╭──

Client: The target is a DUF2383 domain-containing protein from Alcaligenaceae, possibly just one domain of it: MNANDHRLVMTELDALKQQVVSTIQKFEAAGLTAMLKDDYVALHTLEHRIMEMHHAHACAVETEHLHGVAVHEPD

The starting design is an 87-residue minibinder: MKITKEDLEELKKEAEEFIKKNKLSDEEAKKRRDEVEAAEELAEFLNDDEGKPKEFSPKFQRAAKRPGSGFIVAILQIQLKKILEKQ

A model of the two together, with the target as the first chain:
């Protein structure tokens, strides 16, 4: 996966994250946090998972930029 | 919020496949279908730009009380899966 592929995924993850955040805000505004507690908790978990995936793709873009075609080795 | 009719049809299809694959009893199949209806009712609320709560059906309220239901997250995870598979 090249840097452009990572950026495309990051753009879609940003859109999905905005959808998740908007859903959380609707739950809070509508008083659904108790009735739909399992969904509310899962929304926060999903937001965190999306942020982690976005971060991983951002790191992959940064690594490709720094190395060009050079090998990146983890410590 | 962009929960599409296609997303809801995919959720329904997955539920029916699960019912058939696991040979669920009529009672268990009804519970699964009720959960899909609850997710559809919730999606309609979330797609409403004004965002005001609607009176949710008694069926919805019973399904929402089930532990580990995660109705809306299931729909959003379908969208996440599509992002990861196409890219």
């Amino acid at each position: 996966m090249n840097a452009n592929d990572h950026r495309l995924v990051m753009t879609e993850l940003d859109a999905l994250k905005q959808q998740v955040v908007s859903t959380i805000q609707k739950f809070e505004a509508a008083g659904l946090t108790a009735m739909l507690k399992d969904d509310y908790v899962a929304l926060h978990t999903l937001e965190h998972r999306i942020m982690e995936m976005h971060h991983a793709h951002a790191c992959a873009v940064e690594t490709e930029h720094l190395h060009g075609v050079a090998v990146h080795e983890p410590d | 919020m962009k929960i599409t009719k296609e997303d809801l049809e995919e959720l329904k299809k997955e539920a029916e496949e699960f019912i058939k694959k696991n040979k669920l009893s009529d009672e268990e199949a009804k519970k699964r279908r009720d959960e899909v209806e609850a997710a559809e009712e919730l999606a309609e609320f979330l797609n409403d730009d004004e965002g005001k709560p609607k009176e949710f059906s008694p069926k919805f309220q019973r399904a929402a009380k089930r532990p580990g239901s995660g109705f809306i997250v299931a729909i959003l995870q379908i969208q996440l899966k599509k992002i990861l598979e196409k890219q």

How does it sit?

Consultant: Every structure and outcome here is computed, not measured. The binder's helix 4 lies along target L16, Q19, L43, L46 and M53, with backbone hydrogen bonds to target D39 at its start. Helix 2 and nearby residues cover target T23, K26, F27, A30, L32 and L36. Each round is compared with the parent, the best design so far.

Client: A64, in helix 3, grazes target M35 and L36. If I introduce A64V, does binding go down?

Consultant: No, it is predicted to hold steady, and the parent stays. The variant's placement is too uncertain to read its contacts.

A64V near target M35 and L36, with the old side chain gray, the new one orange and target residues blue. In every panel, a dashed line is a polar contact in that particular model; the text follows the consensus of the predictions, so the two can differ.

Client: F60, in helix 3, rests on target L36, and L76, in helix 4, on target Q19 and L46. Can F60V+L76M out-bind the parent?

╰──

*Goal of the exercise*.
List every line above containing the word "design".

*Exercise output*.
The starting design is an 87-residue minibinder: MKITKEDLEELKKEAEEFIKKNKLSDEEAKKRRDEVEAAEELAEFLNDDEGKPKEFSPKFQRAAKRPGSGFIVAILQIQLKKILEKQ
Consultant: Every structure and outcome here is computed, not measured. The binder's helix 4 lies along target L16, Q19, L43, L46 and M53, with backbone hydrogen bonds to target D39 at its start. Helix 2 and nearby residues cover target T23, K26, F27, A30, L32 and L36. Each round is compared with the parent, the best design so far.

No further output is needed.